The study sample consisted of 192 patients, including 96 A+(T|N)+ and 96 A-T-N- patients. We constructed a classification model based on a 6-miRNAs signature for ATN. The model could classify MCI patients into A-T-N- and A+(T|N)+ groups with an area under the curve of 0.7335 (95% CI, 0.7327 to 0.7342). However, the addition of the model to conventional risk factors did not improve the prediction of AD beyond the conventional model plus ATN status (C-statistic: 0.805 [95% CI, 0.758 to 0.852] compared to 0.829 [95% CI, 0.786, 0.872]). The AD-related 15-sncRNAs signature exhibited better predictive performance than the conventional model plus ATN status (C-statistic: 0.849 [95% CI, 0.808 to 0.890]). When ATN was included in this model, the prediction further improved to 0.875 (95% CI, 0.840 to 0.910). The miRNA-target interaction network and functional analysis, including GO and KEGG pathway enrichment analysis, suggested that the miRNAs in both signatures are involved in neuronal pathways associated with AD.
The AD-related sncRNA signature holds promise in predicting AD conversion, providing insights into early AD development and potential targets for prevention.
阿尔茨海默病(AD)的诊断依赖于临床症状,并辅以生物标志物,即淀粉样蛋白- tau -神经退行性变(ATN)框架。
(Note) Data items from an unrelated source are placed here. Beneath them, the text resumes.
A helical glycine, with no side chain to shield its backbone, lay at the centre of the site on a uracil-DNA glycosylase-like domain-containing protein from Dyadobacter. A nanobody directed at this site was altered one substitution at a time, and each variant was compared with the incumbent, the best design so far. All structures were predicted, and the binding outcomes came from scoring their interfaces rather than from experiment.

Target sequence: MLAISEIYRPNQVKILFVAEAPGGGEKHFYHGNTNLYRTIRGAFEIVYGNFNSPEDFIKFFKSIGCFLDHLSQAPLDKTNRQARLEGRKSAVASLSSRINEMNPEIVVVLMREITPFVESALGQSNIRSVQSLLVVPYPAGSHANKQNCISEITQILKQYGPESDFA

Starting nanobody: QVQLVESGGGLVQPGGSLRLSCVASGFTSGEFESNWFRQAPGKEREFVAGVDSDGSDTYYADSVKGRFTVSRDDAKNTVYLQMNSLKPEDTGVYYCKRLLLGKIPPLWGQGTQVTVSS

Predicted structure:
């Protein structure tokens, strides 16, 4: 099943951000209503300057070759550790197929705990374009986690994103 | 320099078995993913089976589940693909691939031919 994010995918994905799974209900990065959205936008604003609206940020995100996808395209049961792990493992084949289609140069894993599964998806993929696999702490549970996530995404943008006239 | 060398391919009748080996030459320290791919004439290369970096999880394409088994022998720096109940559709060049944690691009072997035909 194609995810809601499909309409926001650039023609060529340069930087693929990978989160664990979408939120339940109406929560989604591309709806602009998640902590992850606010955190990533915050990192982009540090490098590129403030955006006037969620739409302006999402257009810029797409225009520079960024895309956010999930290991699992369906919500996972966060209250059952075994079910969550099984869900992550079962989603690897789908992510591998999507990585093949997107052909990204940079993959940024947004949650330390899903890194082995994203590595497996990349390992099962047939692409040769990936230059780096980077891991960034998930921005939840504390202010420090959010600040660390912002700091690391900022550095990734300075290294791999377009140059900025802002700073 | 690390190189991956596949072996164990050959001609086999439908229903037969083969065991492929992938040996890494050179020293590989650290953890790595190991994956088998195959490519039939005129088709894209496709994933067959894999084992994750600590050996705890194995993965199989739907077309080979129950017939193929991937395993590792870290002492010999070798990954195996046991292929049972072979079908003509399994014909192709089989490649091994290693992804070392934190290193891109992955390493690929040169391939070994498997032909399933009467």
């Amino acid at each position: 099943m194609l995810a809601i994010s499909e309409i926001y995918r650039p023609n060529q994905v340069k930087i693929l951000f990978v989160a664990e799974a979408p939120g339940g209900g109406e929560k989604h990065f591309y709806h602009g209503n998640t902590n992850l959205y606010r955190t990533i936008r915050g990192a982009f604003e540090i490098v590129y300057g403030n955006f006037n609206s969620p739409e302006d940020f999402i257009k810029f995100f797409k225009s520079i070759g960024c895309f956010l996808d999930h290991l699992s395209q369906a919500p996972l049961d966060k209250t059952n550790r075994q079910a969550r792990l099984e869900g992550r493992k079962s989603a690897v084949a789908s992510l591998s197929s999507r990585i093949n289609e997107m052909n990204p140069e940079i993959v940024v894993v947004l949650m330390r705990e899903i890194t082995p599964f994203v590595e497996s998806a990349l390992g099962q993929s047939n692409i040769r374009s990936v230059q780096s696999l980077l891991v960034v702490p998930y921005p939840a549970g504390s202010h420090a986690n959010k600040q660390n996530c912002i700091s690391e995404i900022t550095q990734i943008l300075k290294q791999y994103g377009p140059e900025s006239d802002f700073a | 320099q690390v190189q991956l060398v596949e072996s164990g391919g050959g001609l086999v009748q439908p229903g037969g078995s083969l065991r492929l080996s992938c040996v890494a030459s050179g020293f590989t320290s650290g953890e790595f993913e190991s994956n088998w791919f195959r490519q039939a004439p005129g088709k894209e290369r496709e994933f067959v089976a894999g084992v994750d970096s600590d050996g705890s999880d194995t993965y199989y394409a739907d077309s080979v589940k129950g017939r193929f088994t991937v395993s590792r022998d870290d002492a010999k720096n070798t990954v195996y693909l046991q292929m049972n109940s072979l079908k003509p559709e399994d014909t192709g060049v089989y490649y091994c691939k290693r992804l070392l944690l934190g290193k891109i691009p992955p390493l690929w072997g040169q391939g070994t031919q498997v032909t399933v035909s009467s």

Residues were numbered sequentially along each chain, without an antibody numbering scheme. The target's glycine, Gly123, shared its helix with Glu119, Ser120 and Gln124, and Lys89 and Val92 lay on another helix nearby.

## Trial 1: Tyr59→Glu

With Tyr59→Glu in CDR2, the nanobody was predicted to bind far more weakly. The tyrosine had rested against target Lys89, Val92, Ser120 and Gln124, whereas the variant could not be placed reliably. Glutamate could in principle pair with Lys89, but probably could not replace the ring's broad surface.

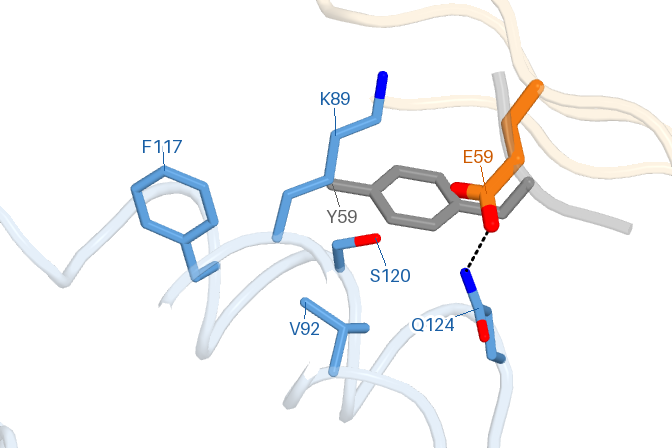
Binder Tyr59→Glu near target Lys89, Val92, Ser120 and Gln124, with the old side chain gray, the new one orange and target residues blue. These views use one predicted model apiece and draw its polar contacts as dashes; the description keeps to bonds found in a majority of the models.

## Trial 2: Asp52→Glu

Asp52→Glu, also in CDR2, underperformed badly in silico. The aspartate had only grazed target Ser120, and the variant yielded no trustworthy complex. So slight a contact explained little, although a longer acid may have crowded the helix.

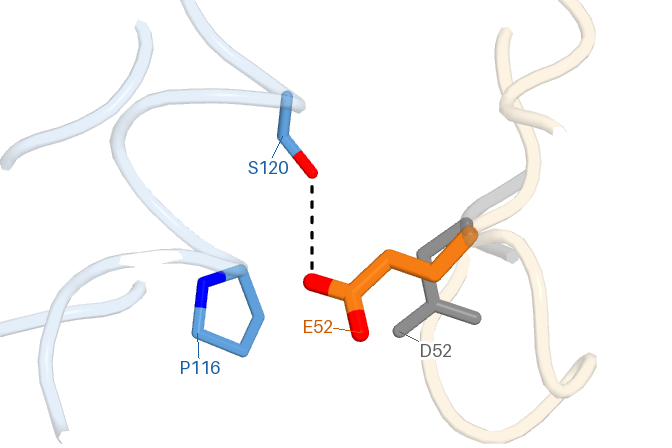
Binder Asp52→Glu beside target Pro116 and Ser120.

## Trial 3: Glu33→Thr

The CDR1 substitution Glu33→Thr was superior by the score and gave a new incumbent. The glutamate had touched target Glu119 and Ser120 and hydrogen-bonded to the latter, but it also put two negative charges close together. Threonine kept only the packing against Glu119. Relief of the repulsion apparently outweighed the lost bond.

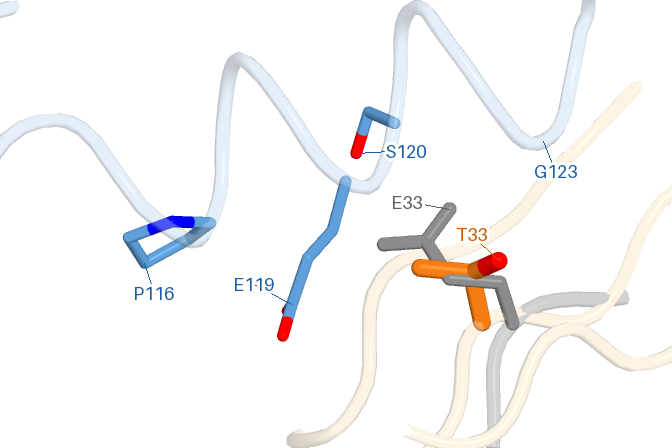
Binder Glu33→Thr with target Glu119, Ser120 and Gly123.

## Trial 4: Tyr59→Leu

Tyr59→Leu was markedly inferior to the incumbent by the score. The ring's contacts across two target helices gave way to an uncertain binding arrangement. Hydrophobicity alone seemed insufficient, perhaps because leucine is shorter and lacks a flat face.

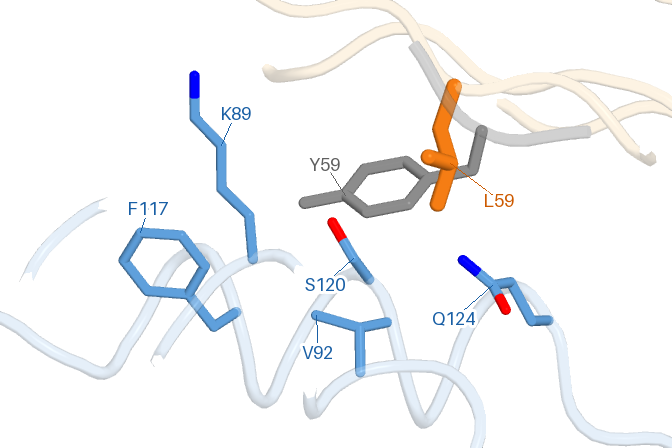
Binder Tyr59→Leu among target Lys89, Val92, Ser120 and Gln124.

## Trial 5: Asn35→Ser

血液中的小非编码RNA(sncRNA)已成为AD的潜在预测指标。我们确定了ATN和AD特有的sncRNA特征,并评估了它们在单独的ATN之外对改善AD转化预测的贡献。
这项巢式病例对照研究在ACE队列中进行,纳入了按性别匹配的轻度认知障碍(MCI)患者。无2型糖尿病的患者接受脑脊液(CSF)和血浆采集,并进行了中位时间为2.45年的随访。使用小RNA测序对血浆sncRNA进行分析。进行了带有弹性网络惩罚的条件逻辑回归和Cox回归分析,以确定A+(T|N)+和AD的sncRNA特征。使用交叉验证计算加权分数,并使用多变量Cox回归模型评估这些分数与AD风险的关联。对所确定的特征进行基因本体(GO)和京都基因与基因组百科全书(KEGG)富集分析。
研究样本包括192名患者,其中96名A+(T|N)+患者和96名A-T-N-患者。我们构建了一个基于6种miRNA特征的ATN分类模型。该模型能够将MCI患者分为A-T-N-组和A+(T|N)+组,曲线下面积为0.7335(95%CI,0.7327至0.7342)。然而,将该模型添加到传统风险因素中,并没有比传统模型加ATN状态更好地改善AD预测(C统计量:0.805 [95%CI,0.758至0.852],而传统模型加ATN状态为0.829 [95%CI,0.786,0.872])。与AD相关的15种sncRNA特征表现出比传统模型加ATN状态更好的预测性能(C统计量:0.849 [95%CI,0.808至0.890])。当将ATN纳入该模型时,预测进一步提高到0.875(95%CI,0.840至0.910)。miRNA-靶标相互作用网络和功能分析,包括GO和KEGG通路富集分析,表明两个特征中的miRNA都参与了与AD相关的神经元通路。
与AD相关的sncRNA特征在预测AD转化方面具有前景,为AD的早期发展提供了见解,并为预防提供了潜在靶点。